**Exercise data**
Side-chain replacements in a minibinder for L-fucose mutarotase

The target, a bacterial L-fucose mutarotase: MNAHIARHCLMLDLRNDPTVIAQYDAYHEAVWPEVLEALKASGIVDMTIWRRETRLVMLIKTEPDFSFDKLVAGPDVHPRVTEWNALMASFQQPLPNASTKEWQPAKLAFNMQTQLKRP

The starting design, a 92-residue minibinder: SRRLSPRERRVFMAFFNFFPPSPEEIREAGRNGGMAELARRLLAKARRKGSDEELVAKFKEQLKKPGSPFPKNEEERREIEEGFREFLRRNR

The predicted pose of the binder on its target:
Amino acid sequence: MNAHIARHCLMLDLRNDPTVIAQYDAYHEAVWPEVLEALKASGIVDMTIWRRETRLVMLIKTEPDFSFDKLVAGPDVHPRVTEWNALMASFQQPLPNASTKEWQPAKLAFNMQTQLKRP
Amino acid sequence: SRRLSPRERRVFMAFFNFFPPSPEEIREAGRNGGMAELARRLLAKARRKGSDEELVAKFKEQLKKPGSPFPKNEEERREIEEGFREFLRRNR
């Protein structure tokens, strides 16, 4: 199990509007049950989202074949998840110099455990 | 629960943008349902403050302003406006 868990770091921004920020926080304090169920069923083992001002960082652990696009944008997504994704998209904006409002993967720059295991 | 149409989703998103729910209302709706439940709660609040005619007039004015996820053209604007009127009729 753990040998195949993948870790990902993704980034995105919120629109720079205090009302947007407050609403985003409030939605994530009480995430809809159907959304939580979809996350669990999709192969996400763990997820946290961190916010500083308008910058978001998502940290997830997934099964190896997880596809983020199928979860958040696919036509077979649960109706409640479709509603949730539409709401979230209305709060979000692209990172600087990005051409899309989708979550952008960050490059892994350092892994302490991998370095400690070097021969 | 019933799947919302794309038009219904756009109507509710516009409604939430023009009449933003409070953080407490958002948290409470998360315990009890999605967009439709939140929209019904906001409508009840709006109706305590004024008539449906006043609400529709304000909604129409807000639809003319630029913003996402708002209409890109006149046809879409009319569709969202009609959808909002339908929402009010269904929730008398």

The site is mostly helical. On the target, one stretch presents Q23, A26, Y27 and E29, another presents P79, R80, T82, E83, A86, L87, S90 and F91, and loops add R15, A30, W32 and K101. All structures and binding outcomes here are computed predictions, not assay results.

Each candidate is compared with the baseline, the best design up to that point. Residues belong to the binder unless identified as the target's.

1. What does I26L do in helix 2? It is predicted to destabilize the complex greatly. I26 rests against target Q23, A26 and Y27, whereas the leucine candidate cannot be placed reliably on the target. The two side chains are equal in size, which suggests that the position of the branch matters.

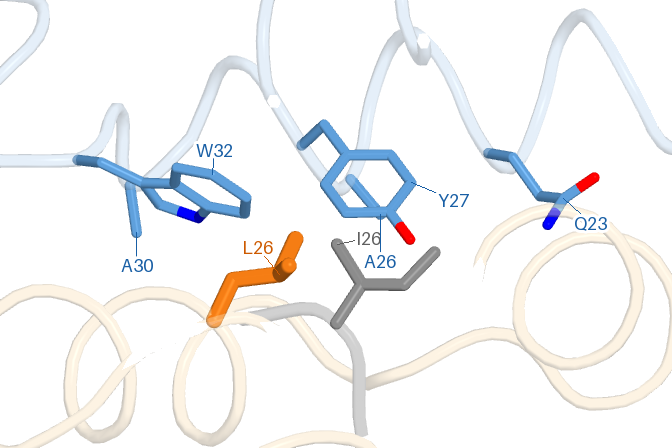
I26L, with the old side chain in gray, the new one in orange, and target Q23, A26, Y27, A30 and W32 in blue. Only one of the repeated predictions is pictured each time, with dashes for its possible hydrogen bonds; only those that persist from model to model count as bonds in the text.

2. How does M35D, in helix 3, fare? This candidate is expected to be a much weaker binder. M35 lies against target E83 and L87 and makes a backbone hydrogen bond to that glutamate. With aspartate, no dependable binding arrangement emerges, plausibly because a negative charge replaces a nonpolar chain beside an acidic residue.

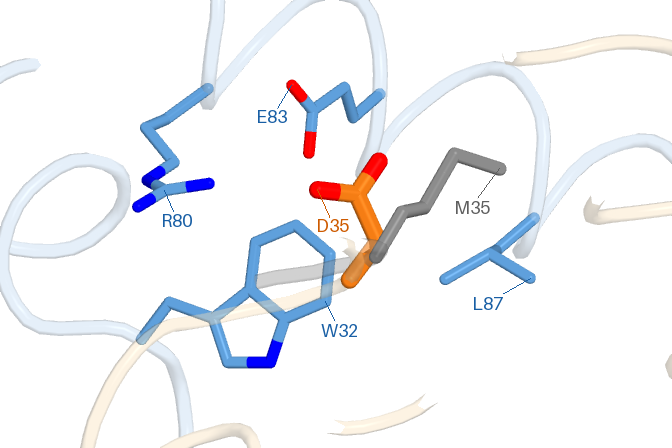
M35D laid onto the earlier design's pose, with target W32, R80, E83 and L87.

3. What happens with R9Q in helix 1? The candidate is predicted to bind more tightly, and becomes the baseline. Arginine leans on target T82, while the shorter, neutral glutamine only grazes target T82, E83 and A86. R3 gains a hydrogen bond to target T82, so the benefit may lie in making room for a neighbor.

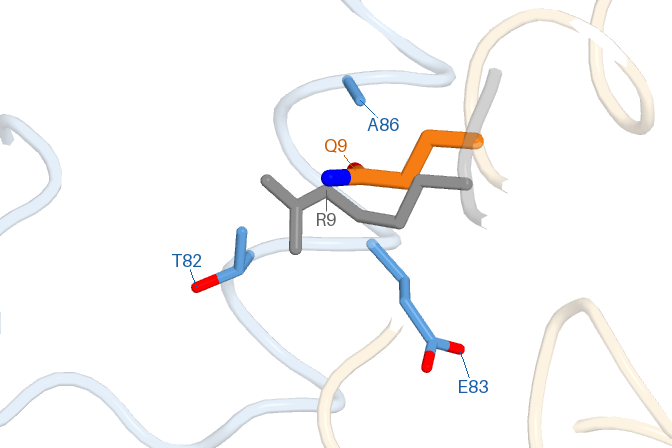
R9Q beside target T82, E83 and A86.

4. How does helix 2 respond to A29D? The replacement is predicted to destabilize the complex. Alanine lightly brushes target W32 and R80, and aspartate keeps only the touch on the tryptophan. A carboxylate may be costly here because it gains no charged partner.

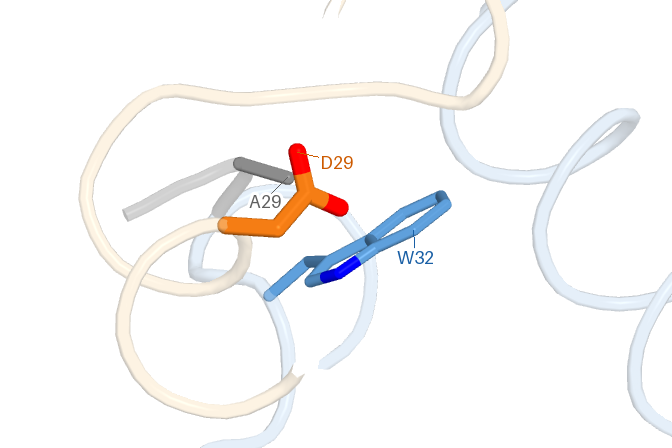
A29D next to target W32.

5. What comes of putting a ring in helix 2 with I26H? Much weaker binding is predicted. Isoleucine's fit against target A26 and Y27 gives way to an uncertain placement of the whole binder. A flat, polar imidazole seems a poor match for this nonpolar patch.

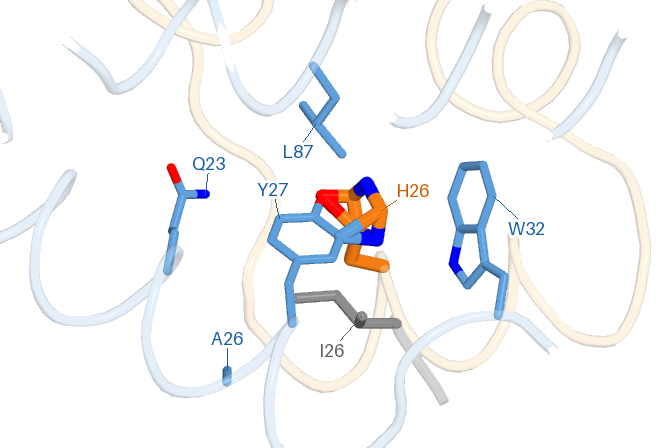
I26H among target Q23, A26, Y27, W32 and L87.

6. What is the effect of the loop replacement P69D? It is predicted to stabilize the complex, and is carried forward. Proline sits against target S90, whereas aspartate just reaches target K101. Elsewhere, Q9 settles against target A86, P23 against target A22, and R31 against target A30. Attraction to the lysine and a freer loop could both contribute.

**Required work**
Copy out the lines above exactly, beginning at the one that contains "The site is" and ending at the one that contains "1. What does".

**Answer for the task**
The site is mostly helical. On the target, one stretch presents Q23, A26, Y27 and E29, another presents P79, R80, T82, E83, A86, L87, S90 and F91, and loops add R15, A30, W32 and K101. All structures and binding outcomes here are computed predictions, not assay results.

Each candidate is compared with the baseline, the best design up to that point. Residues belong to the binder unless identified as the target's.

1. What does I26L do in helix 2? It is predicted to destabilize the complex greatly. I26 rests against target Q23, A26 and Y27, whereas the leucine candidate cannot be placed reliably on the target. The two side chains are equal in size, which suggests that the position of the branch matters.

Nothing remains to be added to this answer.